Jason Hall: I think the why is important. I think most people just don't understand that most leveraged ETFs, they reset. They might reset every day, they might reset monthly. Go ahead.

Matt Frankel: A leveraged ETF might be designed to double the S&P's return. If the S&P goes up by three percent, then this one would go up by six percent. A lot of people think that that's a great way to get good long-term returns because, over the long term, the S&P tends to go up 10 percent or so on average per year. So why not use a leveraged ETF to get an average of 20 percent a year? Wouldn't it be great if it worked that way?

Jason Hall: Oh, buddy.

Matt Frankel: But leveraged ETFs, like Jason said, they tend to reset and they're designed more specifically to match a certain amount of the daily return of their underlying index. If the S&P goes up by two percent today, it would be designed to go up by four percent today. If it went down by three percent tomorrow, it will go down by six percent tomorrow. It's not designed to mimic the long-term returns. I could bore you with the mathematics lesson right now but the mathematics are really against that daily magnification.

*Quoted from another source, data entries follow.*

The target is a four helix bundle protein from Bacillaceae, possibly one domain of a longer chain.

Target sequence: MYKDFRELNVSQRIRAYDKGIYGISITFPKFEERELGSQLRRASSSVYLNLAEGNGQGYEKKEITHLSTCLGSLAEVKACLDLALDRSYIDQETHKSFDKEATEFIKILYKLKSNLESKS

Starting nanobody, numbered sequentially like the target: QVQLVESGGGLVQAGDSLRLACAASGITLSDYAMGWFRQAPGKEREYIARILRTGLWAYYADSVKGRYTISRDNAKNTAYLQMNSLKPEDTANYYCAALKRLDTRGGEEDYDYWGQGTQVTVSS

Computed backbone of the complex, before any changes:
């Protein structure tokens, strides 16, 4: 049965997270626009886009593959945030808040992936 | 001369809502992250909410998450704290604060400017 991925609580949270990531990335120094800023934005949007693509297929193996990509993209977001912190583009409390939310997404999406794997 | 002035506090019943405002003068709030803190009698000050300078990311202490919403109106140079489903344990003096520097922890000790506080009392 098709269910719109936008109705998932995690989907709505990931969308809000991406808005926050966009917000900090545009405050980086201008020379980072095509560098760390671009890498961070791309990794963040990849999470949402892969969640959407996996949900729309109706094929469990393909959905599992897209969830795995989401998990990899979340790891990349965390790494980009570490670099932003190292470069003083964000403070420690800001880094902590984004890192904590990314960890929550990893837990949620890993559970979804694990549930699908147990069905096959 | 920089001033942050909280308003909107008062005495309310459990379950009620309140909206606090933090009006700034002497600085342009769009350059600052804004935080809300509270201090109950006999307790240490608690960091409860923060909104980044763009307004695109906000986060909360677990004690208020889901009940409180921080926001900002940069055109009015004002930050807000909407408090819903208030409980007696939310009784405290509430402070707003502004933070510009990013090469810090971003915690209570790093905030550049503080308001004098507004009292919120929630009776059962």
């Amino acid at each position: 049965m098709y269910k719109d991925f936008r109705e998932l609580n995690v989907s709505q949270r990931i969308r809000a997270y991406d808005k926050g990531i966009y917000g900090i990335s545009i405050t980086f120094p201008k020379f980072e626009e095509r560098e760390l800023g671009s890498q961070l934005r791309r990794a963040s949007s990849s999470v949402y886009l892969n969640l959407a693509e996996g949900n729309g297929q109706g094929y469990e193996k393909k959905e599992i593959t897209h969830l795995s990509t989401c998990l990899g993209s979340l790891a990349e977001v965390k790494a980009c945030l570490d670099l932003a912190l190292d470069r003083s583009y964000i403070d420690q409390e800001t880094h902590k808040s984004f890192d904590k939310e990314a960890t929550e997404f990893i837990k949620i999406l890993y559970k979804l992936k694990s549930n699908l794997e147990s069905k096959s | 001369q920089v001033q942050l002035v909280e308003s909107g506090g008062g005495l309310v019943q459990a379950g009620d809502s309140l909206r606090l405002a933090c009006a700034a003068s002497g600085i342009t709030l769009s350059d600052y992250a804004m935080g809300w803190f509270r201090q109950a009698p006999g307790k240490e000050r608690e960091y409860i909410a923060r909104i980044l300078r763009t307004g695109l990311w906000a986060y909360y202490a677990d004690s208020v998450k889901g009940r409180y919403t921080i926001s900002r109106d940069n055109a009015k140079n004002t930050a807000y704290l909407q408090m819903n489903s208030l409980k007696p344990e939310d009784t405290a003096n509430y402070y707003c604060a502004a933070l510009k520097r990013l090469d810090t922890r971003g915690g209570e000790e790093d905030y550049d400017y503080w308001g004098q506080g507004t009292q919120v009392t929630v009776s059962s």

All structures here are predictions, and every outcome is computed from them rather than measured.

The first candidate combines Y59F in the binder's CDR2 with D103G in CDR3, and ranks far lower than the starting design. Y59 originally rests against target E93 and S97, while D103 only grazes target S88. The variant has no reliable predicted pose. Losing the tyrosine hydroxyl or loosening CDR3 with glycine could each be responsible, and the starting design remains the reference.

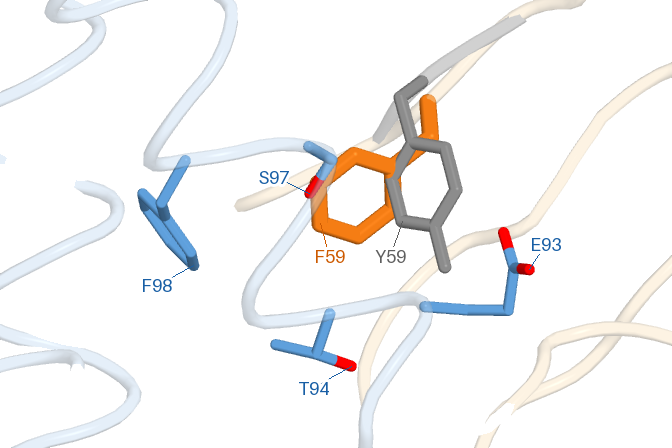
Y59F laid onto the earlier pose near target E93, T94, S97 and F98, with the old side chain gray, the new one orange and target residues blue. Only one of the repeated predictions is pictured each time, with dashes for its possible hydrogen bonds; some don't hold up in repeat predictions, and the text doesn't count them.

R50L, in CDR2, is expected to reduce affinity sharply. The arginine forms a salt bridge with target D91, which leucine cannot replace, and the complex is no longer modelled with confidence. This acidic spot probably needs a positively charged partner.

Jason Hall: These are trading mechanisms.

Matt Frankel: Let me just give you a quick mathematical overview why this works. Let's say that your favorite stock reported terrible earnings and went down by 50 percent today. What percentage does it need to go up by for you to get back to even?

Jason Hall: A hundred percent.

Matt Frankel: A hundred percent. So to make up a 50 percent decline, you would need 100 percent move in the opposite direction. Now, imagine doing these "decline, having to make up more ground to get back to even" moves, but every day, like a leveraged ETF does. That's a simple explanation of why the mathematics are not in your favor.

Jason Hall: They're day trading with margin.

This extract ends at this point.